If an entry includes an image, drop the image and copy the rest verbatim.

==========

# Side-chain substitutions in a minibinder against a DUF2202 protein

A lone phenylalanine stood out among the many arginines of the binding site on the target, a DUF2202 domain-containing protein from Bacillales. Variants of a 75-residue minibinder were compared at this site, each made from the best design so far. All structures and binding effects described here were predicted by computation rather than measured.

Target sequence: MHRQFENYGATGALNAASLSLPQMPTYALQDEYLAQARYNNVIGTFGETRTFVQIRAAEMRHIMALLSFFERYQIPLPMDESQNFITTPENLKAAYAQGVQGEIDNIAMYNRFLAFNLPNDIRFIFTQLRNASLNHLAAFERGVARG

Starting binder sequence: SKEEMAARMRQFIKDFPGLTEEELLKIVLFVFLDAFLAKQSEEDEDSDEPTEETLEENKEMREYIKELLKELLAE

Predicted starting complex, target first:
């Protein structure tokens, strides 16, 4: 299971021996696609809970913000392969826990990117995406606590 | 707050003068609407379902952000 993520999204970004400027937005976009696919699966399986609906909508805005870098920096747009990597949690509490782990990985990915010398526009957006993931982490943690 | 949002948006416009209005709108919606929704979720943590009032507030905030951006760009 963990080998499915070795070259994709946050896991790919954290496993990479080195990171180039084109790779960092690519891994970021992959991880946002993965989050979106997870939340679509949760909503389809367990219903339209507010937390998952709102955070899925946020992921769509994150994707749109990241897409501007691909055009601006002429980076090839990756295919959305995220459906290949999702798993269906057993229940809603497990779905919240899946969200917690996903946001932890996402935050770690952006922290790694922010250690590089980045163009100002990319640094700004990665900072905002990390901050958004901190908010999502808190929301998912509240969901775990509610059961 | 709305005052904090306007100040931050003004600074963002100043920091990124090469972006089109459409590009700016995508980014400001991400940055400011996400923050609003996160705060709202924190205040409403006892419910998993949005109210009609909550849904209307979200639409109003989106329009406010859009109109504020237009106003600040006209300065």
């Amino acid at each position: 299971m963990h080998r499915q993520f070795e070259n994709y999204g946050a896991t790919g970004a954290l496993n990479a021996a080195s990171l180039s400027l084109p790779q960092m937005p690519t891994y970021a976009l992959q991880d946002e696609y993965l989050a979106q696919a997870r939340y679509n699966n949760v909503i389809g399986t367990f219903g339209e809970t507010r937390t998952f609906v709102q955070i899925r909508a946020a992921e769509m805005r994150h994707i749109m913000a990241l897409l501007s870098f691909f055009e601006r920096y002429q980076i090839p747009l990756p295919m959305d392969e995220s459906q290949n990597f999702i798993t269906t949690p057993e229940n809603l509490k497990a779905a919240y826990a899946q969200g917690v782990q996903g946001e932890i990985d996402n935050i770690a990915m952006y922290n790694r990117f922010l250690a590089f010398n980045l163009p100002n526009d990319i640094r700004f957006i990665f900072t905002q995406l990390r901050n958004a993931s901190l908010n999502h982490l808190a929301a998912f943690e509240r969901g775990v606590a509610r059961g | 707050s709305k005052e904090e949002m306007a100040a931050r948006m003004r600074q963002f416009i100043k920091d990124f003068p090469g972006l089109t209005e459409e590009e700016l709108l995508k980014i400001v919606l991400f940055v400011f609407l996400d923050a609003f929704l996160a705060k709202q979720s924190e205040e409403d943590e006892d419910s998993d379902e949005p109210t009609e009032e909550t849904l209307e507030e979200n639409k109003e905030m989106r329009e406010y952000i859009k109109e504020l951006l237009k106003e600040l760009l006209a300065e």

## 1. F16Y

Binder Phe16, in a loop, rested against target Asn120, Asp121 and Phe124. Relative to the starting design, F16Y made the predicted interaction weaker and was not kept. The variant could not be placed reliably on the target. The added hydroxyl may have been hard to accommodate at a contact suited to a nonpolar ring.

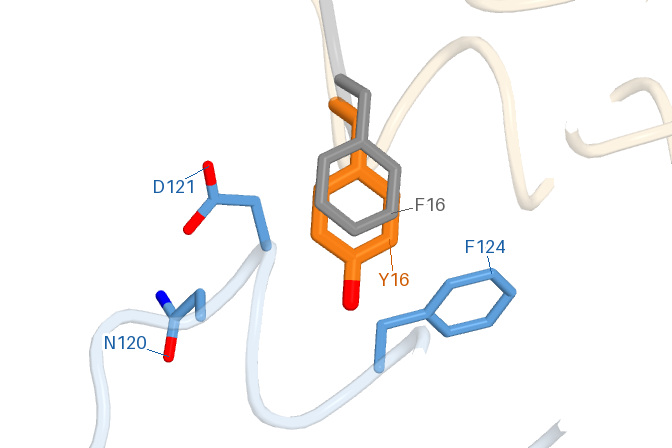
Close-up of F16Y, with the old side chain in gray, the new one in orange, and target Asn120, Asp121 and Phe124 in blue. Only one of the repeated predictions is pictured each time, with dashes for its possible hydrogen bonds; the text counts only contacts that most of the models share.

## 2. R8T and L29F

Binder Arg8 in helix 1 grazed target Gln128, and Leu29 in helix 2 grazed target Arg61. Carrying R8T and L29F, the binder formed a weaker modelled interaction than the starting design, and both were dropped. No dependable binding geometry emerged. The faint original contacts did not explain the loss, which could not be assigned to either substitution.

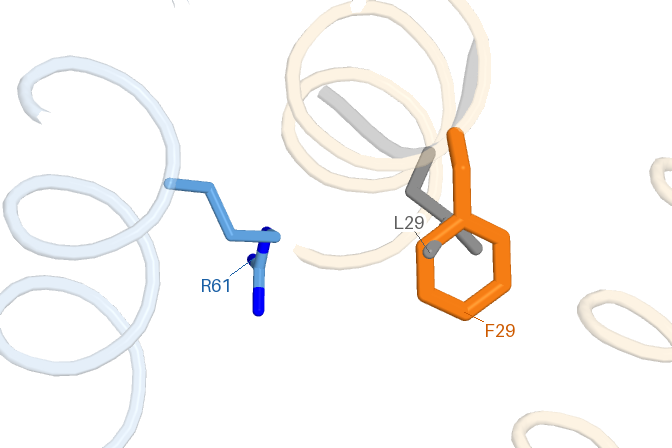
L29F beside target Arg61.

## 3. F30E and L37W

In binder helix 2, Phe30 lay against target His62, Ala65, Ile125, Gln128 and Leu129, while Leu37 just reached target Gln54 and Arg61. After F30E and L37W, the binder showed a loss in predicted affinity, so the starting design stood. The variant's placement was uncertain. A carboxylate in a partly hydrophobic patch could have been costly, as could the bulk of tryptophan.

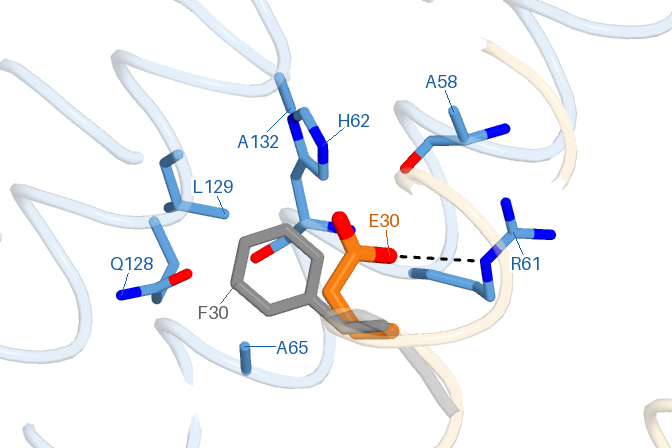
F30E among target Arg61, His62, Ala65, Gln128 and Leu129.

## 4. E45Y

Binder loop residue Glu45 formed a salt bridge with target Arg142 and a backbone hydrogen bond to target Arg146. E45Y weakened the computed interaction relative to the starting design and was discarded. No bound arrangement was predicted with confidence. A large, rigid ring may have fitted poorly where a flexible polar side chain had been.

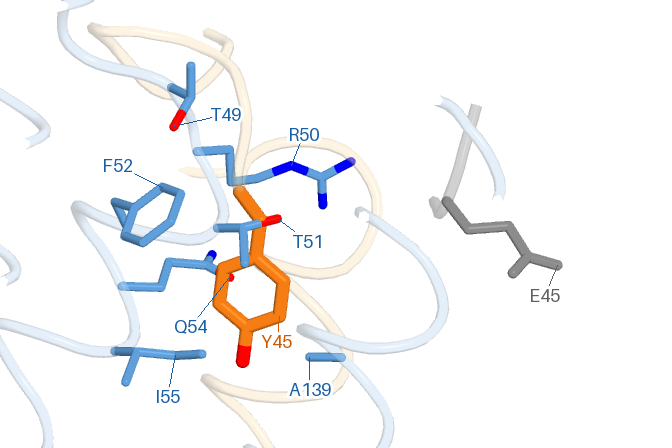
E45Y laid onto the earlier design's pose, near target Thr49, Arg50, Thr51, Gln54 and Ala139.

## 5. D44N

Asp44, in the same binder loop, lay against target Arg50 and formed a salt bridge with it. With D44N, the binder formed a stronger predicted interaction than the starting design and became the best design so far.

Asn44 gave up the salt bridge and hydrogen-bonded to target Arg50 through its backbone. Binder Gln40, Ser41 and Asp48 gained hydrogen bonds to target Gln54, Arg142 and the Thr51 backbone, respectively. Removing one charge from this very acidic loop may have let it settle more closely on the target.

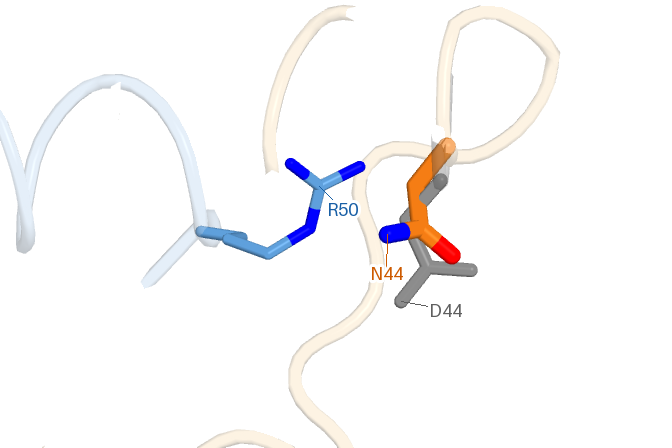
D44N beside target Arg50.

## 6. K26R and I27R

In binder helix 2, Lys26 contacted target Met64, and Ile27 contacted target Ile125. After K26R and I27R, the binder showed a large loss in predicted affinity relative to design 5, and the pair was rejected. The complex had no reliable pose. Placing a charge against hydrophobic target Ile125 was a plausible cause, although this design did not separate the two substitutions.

==========

Your solution -
# Side-chain substitutions in a minibinder against a DUF2202 protein

A lone phenylalanine stood out among the many arginines of the binding site on the target, a DUF2202 domain-containing protein from Bacillales. Variants of a 75-residue minibinder were compared at this site, each made from the best design so far. All structures and binding effects described here were predicted by computation rather than measured.

Target sequence: MHRQFENYGATGALNAASLSLPQMPTYALQDEYLAQARYNNVIGTFGETRTFVQIRAAEMRHIMALLSFFERYQIPLPMDESQNFITTPENLKAAYAQGVQGEIDNIAMYNRFLAFNLPNDIRFIFTQLRNASLNHLAAFERGVARG

Starting binder sequence: SKEEMAARMRQFIKDFPGLTEEELLKIVLFVFLDAFLAKQSEEDEDSDEPTEETLEENKEMREYIKELLKELLAE

Predicted starting complex, target first:
């Protein structure tokens, strides 16, 4: 299971021996696609809970913000392969826990990117995406606590 | 707050003068609407379902952000 993520999204970004400027937005976009696919699966399986609906909508805005870098920096747009990597949690509490782990990985990915010398526009957006993931982490943690 | 949002948006416009209005709108919606929704979720943590009032507030905030951006760009 963990080998499915070795070259994709946050896991790919954290496993990479080195990171180039084109790779960092690519891994970021992959991880946002993965989050979106997870939340679509949760909503389809367990219903339209507010937390998952709102955070899925946020992921769509994150994707749109990241897409501007691909055009601006002429980076090839990756295919959305995220459906290949999702798993269906057993229940809603497990779905919240899946969200917690996903946001932890996402935050770690952006922290790694922010250690590089980045163009100002990319640094700004990665900072905002990390901050958004901190908010999502808190929301998912509240969901775990509610059961 | 709305005052904090306007100040931050003004600074963002100043920091990124090469972006089109459409590009700016995508980014400001991400940055400011996400923050609003996160705060709202924190205040409403006892419910998993949005109210009609909550849904209307979200639409109003989106329009406010859009109109504020237009106003600040006209300065």
């Amino acid at each position: 299971m963990h080998r499915q993520f070795e070259n994709y999204g946050a896991t790919g970004a954290l496993n990479a021996a080195s990171l180039s400027l084109p790779q960092m937005p690519t891994y970021a976009l992959q991880d946002e696609y993965l989050a979106q696919a997870r939340y679509n699966n949760v909503i389809g399986t367990f219903g339209e809970t507010r937390t998952f609906v709102q955070i899925r909508a946020a992921e769509m805005r994150h994707i749109m913000a990241l897409l501007s870098f691909f055009e601006r920096y002429q980076i090839p747009l990756p295919m959305d392969e995220s459906q290949n990597f999702i798993t269906t949690p057993e229940n809603l509490k497990a779905a919240y826990a899946q969200g917690v782990q996903g946001e932890i990985d996402n935050i770690a990915m952006y922290n790694r990117f922010l250690a590089f010398n980045l163009p100002n526009d990319i640094r700004f957006i990665f900072t905002q995406l990390r901050n958004a993931s901190l908010n999502h982490l808190a929301a998912f943690e509240r969901g775990v606590a509610r059961g | 707050s709305k005052e904090e949002m306007a100040a931050r948006m003004r600074q963002f416009i100043k920091d990124f003068p090469g972006l089109t209005e459409e590009e700016l709108l995508k980014i400001v919606l991400f940055v400011f609407l996400d923050a609003f929704l996160a705060k709202q979720s924190e205040e409403d943590e006892d419910s998993d379902e949005p109210t009609e009032e909550t849904l209307e507030e979200n639409k109003e905030m989106r329009e406010y952000i859009k109109e504020l951006l237009k106003e600040l760009l006209a300065e």

## 1. F16Y

Binder Phe16, in a loop, rested against target Asn120, Asp121 and Phe124. Relative to the starting design, F16Y made the predicted interaction weaker and was not kept. The variant could not be placed reliably on the target. The added hydroxyl may have been hard to accommodate at a contact suited to a nonpolar ring.

Close-up of F16Y, with the old side chain in gray, the new one in orange, and target Asn120, Asp121 and Phe124 in blue. Only one of the repeated predictions is pictured each time, with dashes for its possible hydrogen bonds; the text counts only contacts that most of the models share.

## 2. R8T and L29F

Binder Arg8 in helix 1 grazed target Gln128, and Leu29 in helix 2 grazed target Arg61. Carrying R8T and L29F, the binder formed a weaker modelled interaction than the starting design, and both were dropped. No dependable binding geometry emerged. The faint original contacts did not explain the loss, which could not be assigned to either substitution.

L29F beside target Arg61.

## 3. F30E and L37W

In binder helix 2, Phe30 lay against target His62, Ala65, Ile125, Gln128 and Leu129, while Leu37 just reached target Gln54 and Arg61. After F30E and L37W, the binder showed a loss in predicted affinity, so the starting design stood. The variant's placement was uncertain. A carboxylate in a partly hydrophobic patch could have been costly, as could the bulk of tryptophan.

F30E among target Arg61, His62, Ala65, Gln128 and Leu129.

## 4. E45Y

Binder loop residue Glu45 formed a salt bridge with target Arg142 and a backbone hydrogen bond to target Arg146. E45Y weakened the computed interaction relative to the starting design and was discarded. No bound arrangement was predicted with confidence. A large, rigid ring may have fitted poorly where a flexible polar side chain had been.

E45Y laid onto the earlier design's pose, near target Thr49, Arg50, Thr51, Gln54 and Ala139.

## 5. D44N

Asp44, in the same binder loop, lay against target Arg50 and formed a salt bridge with it. With D44N, the binder formed a stronger predicted interaction than the starting design and became the best design so far.

Asn44 gave up the salt bridge and hydrogen-bonded to target Arg50 through its backbone. Binder Gln40, Ser41 and Asp48 gained hydrogen bonds to target Gln54, Arg142 and the Thr51 backbone, respectively. Removing one charge from this very acidic loop may have let it settle more closely on the target.

D44N beside target Arg50.

## 6. K26R and I27R

In binder helix 2, Lys26 contacted target Met64, and Ile27 contacted target Ile125. After K26R and I27R, the binder showed a large loss in predicted affinity relative to design 5, and the pair was rejected. The complex had no reliable pose. Placing a charge against hydrophobic target Ile125 was a plausible cause, although this design did not separate the two substitutions.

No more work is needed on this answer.